Starting at the line below with "Designer: Tyr32 lies" and stopping at the line with "Interviewer: And Arg33→Thr + Ile106→Val?", please print each line exactly, those two included, and skip every picture.

--- LISTED RECORDS ---

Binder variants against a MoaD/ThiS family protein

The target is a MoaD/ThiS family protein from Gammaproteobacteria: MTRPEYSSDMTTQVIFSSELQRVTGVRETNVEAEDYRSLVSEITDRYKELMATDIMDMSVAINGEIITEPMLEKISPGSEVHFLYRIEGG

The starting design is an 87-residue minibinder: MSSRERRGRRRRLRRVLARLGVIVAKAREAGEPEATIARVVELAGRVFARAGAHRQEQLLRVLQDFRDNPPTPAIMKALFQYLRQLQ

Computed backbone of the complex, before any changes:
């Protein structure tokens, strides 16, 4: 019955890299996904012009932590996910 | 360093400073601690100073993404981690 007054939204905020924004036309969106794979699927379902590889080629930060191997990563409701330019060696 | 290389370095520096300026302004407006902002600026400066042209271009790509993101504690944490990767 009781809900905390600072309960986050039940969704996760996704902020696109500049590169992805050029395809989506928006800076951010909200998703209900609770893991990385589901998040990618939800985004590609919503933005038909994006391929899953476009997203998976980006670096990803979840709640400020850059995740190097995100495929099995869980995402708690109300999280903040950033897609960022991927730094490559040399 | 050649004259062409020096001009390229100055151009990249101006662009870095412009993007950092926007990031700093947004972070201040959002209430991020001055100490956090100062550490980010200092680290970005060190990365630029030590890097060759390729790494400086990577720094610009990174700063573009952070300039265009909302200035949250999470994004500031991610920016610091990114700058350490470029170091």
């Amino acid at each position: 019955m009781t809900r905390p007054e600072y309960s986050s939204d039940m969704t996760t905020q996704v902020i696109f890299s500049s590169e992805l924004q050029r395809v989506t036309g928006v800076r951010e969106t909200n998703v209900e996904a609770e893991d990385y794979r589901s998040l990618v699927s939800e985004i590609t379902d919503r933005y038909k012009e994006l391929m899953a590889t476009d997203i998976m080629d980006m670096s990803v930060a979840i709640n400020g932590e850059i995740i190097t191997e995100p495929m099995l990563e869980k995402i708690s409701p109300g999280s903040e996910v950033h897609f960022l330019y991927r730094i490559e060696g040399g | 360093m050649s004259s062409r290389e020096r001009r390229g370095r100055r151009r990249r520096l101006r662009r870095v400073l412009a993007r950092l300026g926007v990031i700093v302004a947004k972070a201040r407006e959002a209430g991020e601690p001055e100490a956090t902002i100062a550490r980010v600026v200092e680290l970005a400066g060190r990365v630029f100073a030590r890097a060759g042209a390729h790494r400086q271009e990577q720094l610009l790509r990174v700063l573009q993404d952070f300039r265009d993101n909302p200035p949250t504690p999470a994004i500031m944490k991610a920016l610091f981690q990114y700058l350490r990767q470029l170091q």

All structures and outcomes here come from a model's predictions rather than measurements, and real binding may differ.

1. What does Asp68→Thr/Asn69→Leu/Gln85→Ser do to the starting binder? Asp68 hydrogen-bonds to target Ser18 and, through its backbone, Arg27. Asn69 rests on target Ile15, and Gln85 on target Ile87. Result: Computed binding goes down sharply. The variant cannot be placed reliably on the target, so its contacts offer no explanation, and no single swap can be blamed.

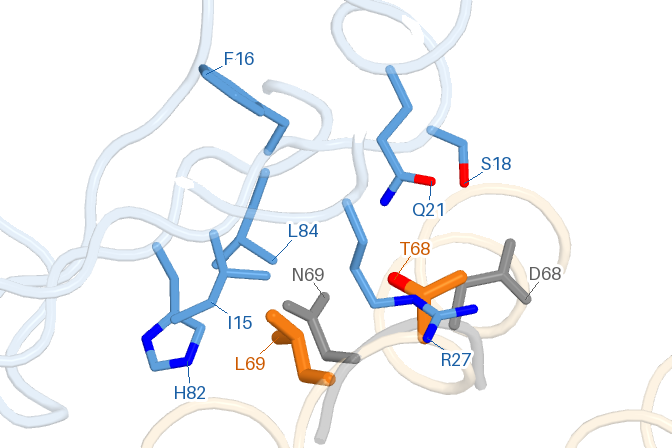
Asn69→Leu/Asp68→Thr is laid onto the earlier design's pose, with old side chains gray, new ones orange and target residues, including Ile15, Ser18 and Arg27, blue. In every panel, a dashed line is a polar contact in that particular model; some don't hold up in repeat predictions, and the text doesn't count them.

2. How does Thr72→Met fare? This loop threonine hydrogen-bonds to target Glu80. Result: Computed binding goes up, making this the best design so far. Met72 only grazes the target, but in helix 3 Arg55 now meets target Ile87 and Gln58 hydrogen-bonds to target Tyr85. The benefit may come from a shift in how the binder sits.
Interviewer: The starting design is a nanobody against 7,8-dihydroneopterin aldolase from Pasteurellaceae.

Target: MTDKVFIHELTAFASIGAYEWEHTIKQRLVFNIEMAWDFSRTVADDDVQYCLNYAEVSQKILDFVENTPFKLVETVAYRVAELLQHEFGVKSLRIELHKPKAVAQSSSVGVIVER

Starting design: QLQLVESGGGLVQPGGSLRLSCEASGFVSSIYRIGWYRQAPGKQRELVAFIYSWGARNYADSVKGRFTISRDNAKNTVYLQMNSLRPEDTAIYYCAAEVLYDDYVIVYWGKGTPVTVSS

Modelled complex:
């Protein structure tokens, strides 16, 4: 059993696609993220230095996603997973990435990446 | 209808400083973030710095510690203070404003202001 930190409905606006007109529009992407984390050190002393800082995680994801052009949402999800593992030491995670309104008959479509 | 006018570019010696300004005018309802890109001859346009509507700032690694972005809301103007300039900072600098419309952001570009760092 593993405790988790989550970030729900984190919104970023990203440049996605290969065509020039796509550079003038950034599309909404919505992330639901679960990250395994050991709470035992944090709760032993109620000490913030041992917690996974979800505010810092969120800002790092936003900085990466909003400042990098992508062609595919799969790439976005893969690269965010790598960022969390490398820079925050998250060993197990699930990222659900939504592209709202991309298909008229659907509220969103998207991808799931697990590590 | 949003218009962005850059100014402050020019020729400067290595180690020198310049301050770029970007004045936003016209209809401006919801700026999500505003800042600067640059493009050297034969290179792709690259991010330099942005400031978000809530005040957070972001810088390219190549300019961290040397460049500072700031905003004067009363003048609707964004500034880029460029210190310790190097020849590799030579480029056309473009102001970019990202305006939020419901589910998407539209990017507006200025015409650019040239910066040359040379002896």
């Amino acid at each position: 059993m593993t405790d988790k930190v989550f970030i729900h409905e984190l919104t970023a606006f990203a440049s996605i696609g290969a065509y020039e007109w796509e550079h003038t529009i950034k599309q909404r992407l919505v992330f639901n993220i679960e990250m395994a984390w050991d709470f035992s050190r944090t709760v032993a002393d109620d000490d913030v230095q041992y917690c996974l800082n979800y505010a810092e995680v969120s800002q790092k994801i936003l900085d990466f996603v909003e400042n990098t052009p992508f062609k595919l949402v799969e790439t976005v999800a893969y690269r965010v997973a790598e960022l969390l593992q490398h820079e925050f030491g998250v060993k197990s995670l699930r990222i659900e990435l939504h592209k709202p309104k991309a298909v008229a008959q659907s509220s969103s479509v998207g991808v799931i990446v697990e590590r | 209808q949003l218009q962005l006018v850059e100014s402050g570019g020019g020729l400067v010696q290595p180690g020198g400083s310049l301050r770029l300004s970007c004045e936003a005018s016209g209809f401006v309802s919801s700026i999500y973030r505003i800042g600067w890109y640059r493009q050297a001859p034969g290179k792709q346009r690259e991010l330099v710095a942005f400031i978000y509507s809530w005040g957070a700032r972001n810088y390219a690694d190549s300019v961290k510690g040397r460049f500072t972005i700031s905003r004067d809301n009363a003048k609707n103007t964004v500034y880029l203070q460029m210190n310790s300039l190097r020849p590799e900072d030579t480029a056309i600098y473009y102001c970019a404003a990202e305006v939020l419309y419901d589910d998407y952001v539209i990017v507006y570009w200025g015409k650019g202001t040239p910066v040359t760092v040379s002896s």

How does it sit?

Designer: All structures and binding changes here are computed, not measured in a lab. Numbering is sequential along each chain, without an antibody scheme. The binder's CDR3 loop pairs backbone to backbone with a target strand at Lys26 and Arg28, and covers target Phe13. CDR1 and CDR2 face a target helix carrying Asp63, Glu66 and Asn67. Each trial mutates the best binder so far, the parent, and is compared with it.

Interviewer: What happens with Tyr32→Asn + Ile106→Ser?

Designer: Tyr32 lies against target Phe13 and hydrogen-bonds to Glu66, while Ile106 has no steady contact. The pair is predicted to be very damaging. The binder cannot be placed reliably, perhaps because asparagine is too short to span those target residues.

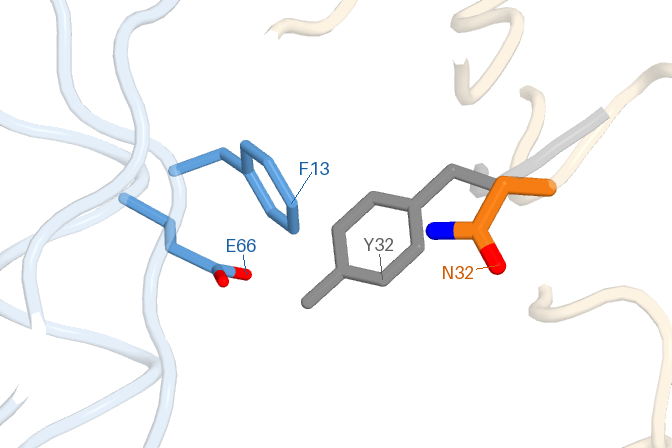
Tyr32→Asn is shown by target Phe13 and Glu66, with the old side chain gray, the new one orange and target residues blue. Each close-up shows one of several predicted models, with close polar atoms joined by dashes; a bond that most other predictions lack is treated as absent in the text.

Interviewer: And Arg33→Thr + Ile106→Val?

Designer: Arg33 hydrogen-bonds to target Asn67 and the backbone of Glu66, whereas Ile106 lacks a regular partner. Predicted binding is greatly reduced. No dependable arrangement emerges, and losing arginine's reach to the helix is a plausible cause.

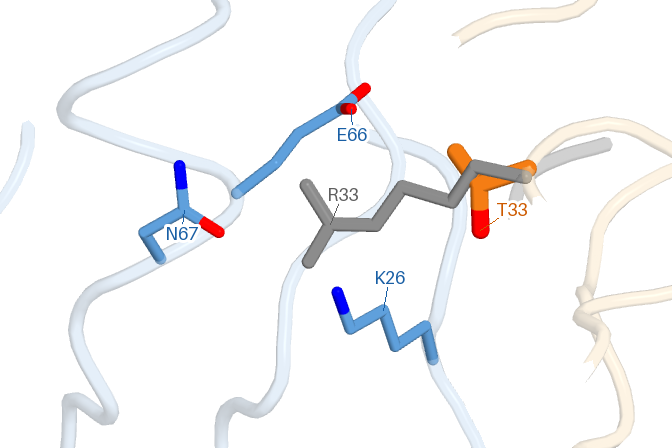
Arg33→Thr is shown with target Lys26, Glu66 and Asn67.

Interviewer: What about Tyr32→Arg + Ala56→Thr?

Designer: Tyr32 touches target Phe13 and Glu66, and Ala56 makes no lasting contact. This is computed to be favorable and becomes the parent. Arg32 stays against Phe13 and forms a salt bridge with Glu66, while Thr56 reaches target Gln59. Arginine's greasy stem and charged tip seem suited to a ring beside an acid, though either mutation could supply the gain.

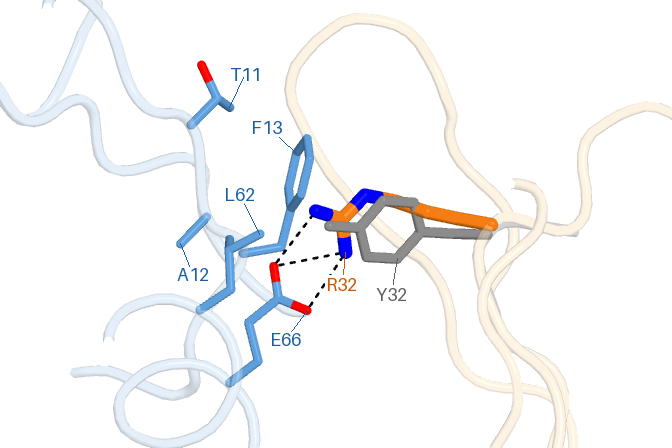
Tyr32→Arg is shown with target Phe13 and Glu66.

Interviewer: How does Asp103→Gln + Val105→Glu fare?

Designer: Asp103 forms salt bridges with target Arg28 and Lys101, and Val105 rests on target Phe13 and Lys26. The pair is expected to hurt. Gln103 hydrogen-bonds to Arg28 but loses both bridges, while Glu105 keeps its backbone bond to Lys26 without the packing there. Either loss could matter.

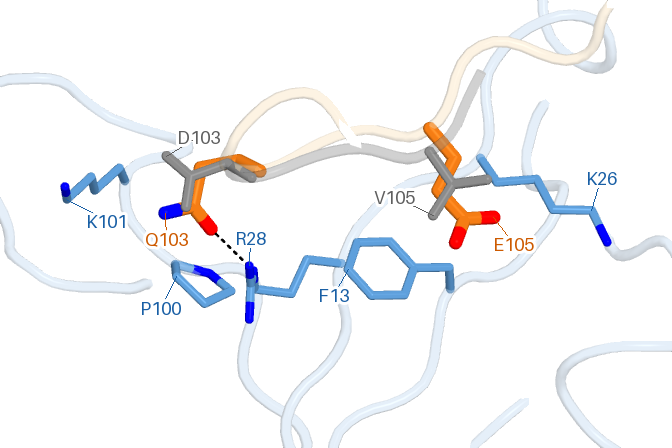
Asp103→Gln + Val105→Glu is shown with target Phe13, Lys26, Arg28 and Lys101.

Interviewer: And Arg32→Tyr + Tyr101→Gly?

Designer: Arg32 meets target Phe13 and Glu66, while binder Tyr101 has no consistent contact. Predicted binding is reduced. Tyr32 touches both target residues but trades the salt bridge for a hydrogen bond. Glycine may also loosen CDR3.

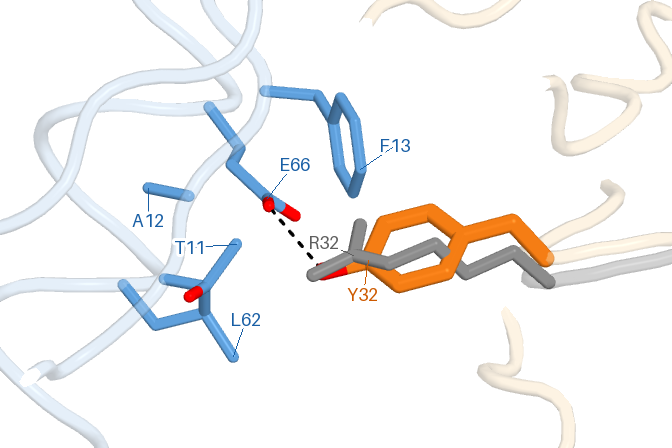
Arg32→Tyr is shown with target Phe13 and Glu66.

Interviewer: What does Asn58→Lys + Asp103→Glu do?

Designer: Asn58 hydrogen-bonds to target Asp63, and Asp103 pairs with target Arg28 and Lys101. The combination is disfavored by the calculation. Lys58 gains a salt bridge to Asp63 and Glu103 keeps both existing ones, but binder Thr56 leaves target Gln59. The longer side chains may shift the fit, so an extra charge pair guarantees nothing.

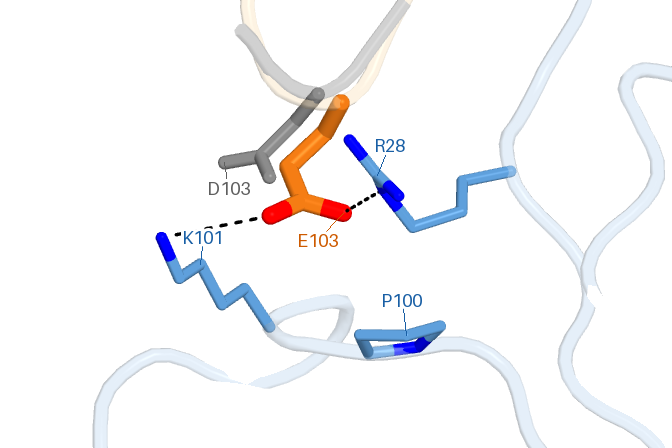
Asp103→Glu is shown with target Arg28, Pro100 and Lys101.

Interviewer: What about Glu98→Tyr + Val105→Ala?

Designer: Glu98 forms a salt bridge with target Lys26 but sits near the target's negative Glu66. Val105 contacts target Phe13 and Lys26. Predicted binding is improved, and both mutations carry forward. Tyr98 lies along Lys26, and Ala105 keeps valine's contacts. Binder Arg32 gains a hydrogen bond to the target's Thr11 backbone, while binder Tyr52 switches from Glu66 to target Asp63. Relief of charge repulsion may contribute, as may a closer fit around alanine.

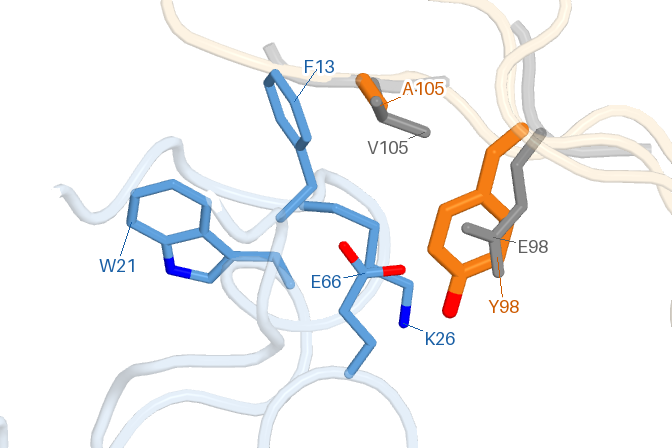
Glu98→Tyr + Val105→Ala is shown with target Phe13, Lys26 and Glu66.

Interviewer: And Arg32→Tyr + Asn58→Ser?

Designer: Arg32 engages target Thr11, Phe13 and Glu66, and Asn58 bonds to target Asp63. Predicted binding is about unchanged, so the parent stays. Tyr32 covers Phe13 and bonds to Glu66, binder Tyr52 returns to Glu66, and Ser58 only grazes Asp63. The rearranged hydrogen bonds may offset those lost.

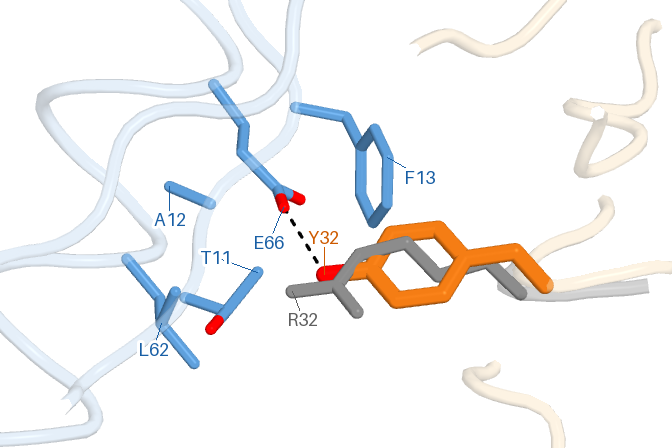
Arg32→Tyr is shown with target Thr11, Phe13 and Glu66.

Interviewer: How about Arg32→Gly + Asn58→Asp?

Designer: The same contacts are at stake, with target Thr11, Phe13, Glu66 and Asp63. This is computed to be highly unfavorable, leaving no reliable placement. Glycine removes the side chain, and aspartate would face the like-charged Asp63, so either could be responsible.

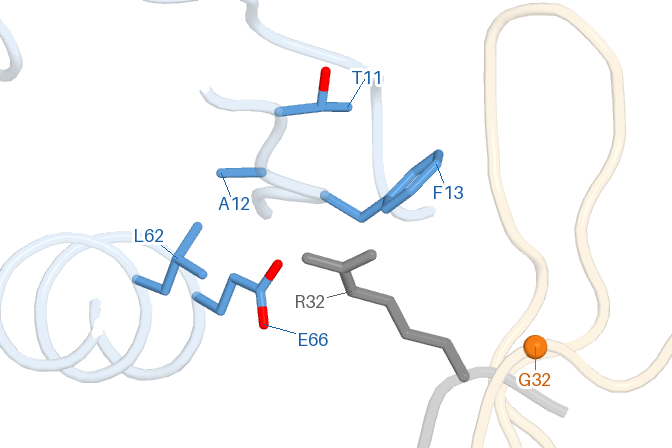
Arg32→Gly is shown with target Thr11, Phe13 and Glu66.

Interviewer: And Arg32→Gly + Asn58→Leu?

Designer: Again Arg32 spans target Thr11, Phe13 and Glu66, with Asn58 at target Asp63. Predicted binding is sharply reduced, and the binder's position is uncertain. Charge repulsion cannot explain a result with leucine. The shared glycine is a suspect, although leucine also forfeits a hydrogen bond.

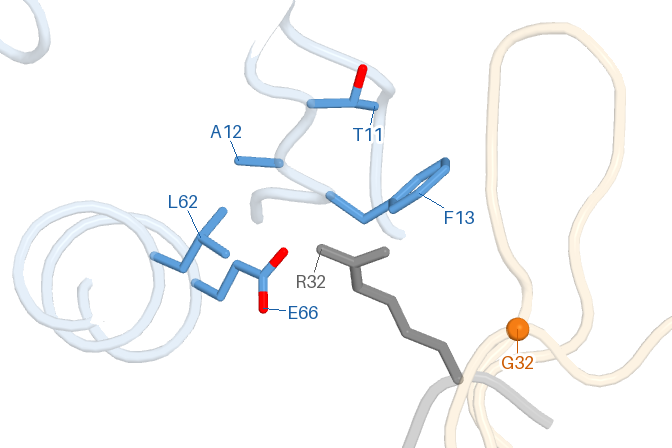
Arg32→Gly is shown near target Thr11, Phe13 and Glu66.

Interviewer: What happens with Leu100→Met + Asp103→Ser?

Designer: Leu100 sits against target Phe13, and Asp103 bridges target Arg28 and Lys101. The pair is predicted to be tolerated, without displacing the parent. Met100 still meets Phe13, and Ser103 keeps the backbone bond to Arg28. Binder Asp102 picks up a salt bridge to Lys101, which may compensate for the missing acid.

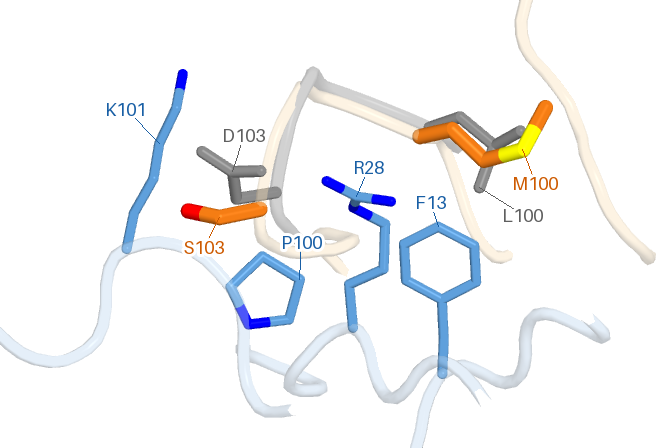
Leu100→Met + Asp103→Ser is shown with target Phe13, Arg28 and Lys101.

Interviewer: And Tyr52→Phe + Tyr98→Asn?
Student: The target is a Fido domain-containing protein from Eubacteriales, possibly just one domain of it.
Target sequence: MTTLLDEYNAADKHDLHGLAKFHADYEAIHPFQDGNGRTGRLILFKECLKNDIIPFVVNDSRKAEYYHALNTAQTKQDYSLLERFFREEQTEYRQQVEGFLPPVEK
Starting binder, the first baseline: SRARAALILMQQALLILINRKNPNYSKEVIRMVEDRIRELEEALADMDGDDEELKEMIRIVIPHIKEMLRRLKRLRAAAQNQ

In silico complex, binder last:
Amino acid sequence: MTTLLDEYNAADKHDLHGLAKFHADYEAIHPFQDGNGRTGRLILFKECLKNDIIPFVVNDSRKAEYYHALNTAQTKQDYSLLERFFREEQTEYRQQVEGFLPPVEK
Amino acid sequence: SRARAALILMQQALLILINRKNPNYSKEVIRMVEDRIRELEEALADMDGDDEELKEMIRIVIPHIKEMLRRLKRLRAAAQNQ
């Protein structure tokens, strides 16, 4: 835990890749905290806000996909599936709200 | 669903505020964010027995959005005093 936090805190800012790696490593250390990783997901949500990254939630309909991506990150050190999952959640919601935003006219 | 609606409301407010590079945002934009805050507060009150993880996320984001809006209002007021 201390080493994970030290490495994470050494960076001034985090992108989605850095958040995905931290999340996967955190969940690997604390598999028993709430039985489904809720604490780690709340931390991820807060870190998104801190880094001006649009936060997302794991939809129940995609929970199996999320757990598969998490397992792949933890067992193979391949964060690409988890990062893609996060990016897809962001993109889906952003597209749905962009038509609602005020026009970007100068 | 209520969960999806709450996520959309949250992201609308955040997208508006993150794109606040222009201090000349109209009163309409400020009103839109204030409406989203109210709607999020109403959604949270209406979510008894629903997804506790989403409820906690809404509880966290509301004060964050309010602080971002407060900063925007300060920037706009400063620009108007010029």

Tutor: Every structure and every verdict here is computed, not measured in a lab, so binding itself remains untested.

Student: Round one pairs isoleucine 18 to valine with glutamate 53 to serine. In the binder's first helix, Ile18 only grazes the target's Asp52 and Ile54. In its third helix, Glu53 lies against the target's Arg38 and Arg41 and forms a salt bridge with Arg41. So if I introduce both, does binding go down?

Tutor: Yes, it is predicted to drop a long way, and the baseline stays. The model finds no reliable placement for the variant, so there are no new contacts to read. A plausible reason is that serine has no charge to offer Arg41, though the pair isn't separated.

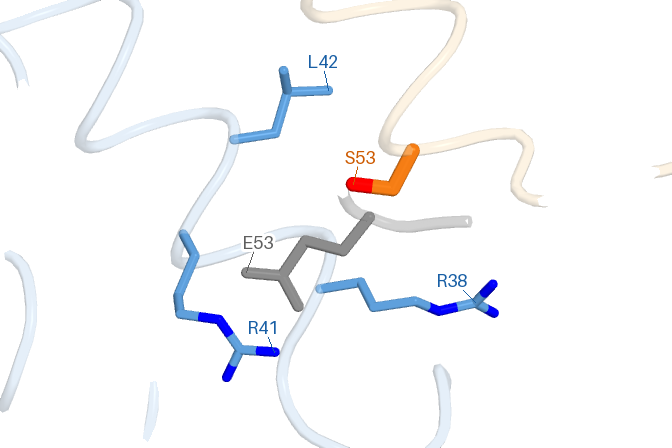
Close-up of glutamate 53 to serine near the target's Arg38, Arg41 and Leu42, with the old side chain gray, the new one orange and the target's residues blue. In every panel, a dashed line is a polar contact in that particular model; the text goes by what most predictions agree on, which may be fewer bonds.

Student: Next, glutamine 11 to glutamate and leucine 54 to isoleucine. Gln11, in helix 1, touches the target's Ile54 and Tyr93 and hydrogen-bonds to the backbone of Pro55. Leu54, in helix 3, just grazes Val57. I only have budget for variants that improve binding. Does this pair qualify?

---

EXERCISE RESPONSE
Designer: Tyr32 lies against target Phe13 and hydrogen-bonds to Glu66, while Ile106 has no steady contact. The pair is predicted to be very damaging. The binder cannot be placed reliably, perhaps because asparagine is too short to span those target residues.

Tyr32→Asn is shown by target Phe13 and Glu66, with the old side chain gray, the new one orange and target residues blue. Each close-up shows one of several predicted models, with close polar atoms joined by dashes; a bond that most other predictions lack is treated as absent in the text.

Interviewer: And Arg33→Thr + Ile106→Val?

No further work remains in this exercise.